また、自分の特性や考え方を観察するようになった背景には、第1回で書いた「自分の取扱説明書」の存在もあると思っています。
▼第1回:AIを使っていたら、「自分の取扱説明書」を作り始めていた話
理解すること自体が楽しくなった
最近感じているのは、
問題を解決することだけでなく、
理解すること自体が楽しくなっていることです。
例えば、
「なぜ自分はAIにここまでハマったのか」
を考え始めると、
構造理解が好きなのかもしれない。
なぜ構造理解が好きなのか。
それは仕事にも関係しているのか。
といった具合に、
どんどん話が広がっていきます。
もちろん、
すべてに答えが出るわけではありません。
それでも、
理解が深まること自体に面白さを感じています。
その結果、
気付くと長時間考えていることもあります。
こうした感覚は、第4回で書いた「話しながら整理する」という変化とも繋がっている気がします。

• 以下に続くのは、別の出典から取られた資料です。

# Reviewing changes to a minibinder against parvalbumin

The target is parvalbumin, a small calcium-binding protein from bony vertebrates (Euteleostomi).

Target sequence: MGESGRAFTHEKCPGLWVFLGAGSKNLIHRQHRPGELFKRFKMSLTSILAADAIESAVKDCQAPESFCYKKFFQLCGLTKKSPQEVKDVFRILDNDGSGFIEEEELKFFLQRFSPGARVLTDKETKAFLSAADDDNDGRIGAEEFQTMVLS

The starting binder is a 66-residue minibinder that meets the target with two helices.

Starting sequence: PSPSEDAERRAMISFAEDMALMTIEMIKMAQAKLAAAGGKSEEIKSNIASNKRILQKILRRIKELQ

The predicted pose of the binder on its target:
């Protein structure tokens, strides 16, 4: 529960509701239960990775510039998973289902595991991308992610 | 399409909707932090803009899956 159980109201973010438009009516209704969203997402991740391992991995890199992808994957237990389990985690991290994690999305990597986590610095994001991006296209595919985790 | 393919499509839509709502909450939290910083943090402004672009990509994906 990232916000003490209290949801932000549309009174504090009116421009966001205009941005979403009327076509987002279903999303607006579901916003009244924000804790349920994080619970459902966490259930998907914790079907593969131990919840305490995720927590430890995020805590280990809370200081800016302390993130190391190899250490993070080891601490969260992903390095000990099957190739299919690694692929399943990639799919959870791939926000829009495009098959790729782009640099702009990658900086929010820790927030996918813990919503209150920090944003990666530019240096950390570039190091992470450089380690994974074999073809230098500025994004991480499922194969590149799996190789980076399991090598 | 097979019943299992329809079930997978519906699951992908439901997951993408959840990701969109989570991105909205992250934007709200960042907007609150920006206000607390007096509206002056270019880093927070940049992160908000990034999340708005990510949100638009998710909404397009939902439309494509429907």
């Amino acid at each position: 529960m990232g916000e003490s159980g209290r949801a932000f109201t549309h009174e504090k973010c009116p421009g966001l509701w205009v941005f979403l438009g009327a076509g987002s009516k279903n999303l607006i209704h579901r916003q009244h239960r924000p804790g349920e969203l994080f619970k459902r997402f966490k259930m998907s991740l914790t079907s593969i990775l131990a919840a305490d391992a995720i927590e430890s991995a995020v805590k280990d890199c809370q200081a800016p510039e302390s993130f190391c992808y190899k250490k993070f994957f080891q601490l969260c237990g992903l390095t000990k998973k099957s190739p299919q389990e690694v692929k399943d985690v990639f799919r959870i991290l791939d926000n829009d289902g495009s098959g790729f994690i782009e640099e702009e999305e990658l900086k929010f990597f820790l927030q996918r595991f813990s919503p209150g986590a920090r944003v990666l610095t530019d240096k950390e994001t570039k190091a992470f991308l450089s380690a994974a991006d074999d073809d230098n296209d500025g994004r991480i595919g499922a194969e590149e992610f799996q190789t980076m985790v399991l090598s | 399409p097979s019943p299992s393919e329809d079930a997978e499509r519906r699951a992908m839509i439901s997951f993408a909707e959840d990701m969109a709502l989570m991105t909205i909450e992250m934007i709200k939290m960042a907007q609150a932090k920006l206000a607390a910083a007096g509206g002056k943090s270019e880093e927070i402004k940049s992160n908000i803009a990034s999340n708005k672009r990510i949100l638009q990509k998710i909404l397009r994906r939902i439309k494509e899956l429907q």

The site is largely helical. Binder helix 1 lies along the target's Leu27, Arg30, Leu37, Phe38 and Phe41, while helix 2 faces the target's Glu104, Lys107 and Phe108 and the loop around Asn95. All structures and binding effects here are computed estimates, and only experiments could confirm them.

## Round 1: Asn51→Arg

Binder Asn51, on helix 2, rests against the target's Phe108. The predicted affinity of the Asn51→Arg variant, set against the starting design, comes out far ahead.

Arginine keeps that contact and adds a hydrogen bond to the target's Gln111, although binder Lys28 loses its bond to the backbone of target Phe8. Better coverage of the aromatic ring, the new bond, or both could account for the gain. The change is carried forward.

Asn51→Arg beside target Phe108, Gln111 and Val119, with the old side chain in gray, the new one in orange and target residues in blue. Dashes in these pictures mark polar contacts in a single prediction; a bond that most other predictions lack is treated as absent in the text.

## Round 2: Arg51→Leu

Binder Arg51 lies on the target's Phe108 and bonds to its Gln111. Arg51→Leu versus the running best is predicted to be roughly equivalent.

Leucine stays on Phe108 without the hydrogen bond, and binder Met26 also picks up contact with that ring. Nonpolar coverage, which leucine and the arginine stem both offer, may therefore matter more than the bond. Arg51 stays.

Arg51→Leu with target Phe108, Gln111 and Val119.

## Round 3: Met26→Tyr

▼第4回:AIとの対話で、“話しながら整理する”ようになった話
AIとの対話は意外と時間が溶ける
これは使い始めるまで想像していませんでした。
AIとの対話は、
思った以上に楽しいです。
何かについて考え始めると、
さらに別の視点が出てきます。
そこからまた話が広がります。
気付くと、
30分。
1時間。
時にはそれ以上経っていることもあります。
もちろん学びはあります。
整理も進みます。
しかし、
時間を使っていることも事実です。
そのため、
「考える時間」と
「行動する時間」のバランスは意識するようにしています。
理解することが目的になりそうになる
私は元々、
構造を理解することが好きです。
AIとの対話は、
その欲求と非常に相性が良いと感じています。
しかし、
理解することと、
行動することは別です。
理解しただけでは現実は変わりません。
仕事も、
学習も、
人間関係も、
実際に動いて初めて変化します。
だから最近は、
「理解できたから終わり」
ではなく、
「理解したから試してみよう」
を意識しています。
AIとの対話によって得た気付きも、
実際に試して初めて価値が生まれると思っています。
それでも自分はプラスの方が大きい
ここまで副作用について書いてきました。
確かに、
考えすぎることは増えました。
時間も使います。
深掘りしすぎることもあります。
それでも、
私自身はプラスの方が大きいと感じています。
なぜなら、
以前は考えていても整理できませんでした。
今は、
整理しながら考えることができます。
また、
以前より自分自身を理解できるようになりました。
その結果、
仕事や日常生活も少し楽になっています。
だから現時点では、
この副作用も含めて受け入れられる範囲だと思っています。
また、第5回で書いたように、脳内保持が減ったことで余裕が生まれたことも、この変化を前向きに受け止められている理由の一つかもしれません。
AIに依存しすぎないために
AIは思考を深める力があります。
だからこそ、
考えることだけで終わらないようにしています。
最終的に重要なのは、
行動することです。
試してみることです。
現実の世界で確かめることです。
AIとの対話で得た気付きも、
実際に使ってみて初めて価値が生まれると思っています。
まとめ
AIを使うようになってから、
思考整理はしやすくなりました。
その一方で、
考えすぎることも増えました。
深掘りしすぎたり、
時間が溶けたり、
理解すること自体が目的になりそうになることもあります。
また、
AIとの対話を続ける中で、
考える対象そのものも少しずつ広がってきました。
しかし、
それも含めて今のところは良い変化だと感じています。
AIは答えを与えてくれる道具というより、
思考を深める道具です。
だからこそ、
考えるだけで終わらず、
行動にも繋げていきたいと思っています。